__THE PROBLEM__:
The span to repeat in the listing below runs from the line containing "Each variant was" to the line containing "R109V near target", inclusive. Repeat it exactly, and only it.

__SUPPLIED ENTRIES__:
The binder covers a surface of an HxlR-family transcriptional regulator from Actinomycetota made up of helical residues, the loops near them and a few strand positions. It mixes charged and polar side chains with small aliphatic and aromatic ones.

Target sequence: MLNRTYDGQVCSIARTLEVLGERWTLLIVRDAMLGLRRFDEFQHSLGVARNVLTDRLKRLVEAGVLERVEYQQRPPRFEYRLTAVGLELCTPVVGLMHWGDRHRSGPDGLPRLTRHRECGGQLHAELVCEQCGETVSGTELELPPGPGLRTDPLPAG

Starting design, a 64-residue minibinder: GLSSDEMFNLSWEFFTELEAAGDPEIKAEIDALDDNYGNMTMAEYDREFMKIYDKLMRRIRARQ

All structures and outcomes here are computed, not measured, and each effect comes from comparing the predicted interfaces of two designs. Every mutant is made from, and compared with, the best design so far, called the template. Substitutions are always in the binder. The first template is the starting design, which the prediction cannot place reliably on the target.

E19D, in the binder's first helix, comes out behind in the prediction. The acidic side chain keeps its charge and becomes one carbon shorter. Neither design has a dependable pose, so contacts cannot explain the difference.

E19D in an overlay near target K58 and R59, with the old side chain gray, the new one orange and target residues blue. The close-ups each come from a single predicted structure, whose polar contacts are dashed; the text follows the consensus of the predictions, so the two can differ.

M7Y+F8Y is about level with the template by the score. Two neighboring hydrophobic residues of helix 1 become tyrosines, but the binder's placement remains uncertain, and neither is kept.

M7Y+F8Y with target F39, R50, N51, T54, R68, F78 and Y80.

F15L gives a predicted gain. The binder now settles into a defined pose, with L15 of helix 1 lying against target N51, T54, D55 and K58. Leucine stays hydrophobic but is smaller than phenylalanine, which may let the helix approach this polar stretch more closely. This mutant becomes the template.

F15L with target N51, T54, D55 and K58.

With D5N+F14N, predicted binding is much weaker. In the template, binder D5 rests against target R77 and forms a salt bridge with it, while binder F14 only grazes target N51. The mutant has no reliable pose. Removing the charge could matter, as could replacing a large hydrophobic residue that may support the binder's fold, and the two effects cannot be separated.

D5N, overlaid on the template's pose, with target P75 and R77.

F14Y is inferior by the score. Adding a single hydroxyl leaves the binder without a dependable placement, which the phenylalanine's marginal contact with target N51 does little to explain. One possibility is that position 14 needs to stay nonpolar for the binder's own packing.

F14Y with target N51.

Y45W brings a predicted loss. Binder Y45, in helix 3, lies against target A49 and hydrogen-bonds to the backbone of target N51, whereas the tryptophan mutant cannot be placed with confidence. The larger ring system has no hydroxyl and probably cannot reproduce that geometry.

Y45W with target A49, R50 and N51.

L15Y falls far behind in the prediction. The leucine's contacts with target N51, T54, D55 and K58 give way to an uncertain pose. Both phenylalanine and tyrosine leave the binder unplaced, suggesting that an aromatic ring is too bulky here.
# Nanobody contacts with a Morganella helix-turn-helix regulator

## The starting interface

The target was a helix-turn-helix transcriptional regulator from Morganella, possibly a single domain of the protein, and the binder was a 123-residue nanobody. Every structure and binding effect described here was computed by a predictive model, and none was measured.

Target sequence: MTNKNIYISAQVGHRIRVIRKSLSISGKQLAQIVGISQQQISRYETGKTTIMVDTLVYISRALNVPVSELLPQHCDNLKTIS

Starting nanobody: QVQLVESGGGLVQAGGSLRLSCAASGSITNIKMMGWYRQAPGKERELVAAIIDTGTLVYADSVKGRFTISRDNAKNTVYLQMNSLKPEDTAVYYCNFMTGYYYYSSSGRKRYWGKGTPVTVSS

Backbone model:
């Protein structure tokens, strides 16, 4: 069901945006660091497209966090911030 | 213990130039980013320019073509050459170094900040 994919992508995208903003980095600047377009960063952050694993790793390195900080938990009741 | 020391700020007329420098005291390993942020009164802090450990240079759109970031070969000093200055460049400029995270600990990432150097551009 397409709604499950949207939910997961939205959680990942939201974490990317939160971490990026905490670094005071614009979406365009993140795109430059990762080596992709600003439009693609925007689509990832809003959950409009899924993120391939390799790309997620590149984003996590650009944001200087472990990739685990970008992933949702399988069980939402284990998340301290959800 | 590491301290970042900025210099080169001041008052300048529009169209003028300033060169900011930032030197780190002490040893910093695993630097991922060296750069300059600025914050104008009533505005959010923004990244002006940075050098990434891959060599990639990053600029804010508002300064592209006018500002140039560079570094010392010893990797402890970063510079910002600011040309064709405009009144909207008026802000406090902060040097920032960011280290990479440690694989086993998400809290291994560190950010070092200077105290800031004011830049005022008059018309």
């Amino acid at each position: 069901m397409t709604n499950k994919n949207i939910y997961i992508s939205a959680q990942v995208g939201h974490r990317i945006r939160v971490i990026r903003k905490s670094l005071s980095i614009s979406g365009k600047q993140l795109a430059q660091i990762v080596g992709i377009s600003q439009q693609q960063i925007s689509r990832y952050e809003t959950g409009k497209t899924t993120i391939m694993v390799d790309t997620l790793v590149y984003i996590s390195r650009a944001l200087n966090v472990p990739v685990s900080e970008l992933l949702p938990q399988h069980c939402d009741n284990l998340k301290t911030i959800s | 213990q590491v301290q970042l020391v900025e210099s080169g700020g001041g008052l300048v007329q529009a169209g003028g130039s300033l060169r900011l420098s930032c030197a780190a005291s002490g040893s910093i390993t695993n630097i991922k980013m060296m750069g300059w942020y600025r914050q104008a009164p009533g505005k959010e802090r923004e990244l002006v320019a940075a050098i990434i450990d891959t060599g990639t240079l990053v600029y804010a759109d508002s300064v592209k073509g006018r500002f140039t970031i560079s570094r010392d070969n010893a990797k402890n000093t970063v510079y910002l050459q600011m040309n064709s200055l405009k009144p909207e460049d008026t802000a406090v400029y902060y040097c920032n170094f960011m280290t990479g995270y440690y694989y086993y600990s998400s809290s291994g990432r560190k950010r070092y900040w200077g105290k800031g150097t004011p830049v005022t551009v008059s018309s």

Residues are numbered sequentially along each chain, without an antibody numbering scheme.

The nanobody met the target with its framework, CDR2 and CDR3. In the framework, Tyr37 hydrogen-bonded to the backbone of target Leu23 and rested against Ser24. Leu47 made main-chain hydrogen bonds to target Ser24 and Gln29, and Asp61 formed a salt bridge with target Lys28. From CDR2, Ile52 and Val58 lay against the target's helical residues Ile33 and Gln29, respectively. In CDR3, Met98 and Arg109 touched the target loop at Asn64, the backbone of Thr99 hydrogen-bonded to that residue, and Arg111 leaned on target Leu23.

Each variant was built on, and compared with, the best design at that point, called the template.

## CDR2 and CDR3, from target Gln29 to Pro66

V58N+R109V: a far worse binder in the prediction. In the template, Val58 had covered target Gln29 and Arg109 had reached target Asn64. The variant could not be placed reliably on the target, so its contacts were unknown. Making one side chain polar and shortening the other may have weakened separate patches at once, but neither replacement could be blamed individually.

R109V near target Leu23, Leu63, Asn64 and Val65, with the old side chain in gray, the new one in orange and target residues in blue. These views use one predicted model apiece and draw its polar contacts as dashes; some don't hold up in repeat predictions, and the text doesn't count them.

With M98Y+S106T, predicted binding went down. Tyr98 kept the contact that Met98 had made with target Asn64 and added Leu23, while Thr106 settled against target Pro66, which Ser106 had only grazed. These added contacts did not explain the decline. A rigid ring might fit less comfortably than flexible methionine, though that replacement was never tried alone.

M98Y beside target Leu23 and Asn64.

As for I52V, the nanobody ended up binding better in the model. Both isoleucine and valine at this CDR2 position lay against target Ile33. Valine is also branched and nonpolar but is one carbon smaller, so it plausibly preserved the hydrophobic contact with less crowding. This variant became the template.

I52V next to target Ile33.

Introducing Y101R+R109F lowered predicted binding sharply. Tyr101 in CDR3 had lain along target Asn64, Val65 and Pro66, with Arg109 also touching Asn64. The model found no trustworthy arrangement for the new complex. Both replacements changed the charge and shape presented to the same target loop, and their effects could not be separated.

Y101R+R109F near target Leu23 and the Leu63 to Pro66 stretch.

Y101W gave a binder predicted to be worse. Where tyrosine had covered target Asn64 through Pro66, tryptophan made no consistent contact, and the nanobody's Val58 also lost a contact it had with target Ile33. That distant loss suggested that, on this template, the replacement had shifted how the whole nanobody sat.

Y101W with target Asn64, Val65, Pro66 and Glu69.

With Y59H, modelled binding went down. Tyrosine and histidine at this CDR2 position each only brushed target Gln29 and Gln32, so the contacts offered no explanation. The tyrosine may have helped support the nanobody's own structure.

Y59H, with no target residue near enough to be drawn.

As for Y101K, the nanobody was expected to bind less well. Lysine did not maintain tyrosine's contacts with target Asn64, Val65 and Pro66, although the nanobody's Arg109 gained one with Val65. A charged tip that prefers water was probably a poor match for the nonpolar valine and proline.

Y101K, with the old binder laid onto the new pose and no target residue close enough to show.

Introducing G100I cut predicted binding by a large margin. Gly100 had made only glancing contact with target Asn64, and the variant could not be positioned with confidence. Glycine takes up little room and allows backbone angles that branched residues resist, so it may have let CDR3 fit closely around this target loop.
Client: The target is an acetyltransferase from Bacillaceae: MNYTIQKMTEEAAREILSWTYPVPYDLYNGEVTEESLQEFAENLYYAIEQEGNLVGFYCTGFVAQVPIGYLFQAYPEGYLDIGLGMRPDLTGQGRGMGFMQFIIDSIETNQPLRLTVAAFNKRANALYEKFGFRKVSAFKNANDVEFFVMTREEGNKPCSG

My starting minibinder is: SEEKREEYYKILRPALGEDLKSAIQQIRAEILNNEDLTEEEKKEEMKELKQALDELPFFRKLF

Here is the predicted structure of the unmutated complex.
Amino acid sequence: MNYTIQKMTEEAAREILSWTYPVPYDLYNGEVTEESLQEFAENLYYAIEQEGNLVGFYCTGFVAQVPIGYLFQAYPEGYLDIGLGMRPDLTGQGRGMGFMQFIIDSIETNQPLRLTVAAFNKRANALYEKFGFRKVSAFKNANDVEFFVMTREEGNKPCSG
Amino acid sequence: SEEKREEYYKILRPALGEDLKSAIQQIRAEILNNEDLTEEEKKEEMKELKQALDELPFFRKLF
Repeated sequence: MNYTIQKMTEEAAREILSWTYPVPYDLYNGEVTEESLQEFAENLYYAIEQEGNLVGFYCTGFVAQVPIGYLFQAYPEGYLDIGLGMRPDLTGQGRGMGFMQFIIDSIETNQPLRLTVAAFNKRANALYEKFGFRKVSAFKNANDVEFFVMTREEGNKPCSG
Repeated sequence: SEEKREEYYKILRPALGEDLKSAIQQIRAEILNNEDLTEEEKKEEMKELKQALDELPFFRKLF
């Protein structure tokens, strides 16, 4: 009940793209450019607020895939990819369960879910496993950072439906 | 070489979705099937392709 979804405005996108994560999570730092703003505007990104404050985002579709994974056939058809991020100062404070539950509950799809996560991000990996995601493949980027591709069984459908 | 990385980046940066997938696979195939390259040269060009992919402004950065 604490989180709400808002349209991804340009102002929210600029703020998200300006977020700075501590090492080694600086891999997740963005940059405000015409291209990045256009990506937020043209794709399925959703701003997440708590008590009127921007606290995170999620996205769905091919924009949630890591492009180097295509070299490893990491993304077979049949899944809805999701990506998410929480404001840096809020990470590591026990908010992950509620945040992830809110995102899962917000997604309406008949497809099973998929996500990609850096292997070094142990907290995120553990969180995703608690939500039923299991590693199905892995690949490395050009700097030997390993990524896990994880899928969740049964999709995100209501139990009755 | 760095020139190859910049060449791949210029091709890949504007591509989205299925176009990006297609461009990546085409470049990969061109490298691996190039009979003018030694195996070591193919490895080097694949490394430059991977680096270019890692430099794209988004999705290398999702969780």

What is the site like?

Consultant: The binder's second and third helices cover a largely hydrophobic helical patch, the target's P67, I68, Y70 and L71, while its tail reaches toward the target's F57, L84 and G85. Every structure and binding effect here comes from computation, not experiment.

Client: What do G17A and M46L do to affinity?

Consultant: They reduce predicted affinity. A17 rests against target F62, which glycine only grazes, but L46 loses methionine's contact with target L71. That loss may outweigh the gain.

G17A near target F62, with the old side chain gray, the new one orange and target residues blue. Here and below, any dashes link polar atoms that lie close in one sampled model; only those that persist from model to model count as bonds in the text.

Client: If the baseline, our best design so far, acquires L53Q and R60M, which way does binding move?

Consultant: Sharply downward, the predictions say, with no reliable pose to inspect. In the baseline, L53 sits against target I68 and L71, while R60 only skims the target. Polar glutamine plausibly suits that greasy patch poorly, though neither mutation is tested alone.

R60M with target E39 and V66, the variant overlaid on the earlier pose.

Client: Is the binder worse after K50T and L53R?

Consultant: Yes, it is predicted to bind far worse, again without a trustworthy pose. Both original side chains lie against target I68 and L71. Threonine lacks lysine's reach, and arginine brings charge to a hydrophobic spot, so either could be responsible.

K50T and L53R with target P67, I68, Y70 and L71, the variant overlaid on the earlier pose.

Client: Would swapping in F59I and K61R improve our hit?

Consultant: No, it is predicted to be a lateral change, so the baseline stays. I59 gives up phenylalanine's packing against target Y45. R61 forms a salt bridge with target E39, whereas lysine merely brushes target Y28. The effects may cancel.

__SOLUTION TO THE EXERCISE__:
Each variant was built on, and compared with, the best design at that point, called the template.

## CDR2 and CDR3, from target Gln29 to Pro66

V58N+R109V: a far worse binder in the prediction. In the template, Val58 had covered target Gln29 and Arg109 had reached target Asn64. The variant could not be placed reliably on the target, so its contacts were unknown. Making one side chain polar and shortening the other may have weakened separate patches at once, but neither replacement could be blamed individually.

R109V near target Leu23, Leu63, Asn64 and Val65, with the old side chain in gray, the new one in orange and target residues in blue. These views use one predicted model apiece and draw its polar contacts as dashes; some don't hold up in repeat predictions, and the text doesn't count them.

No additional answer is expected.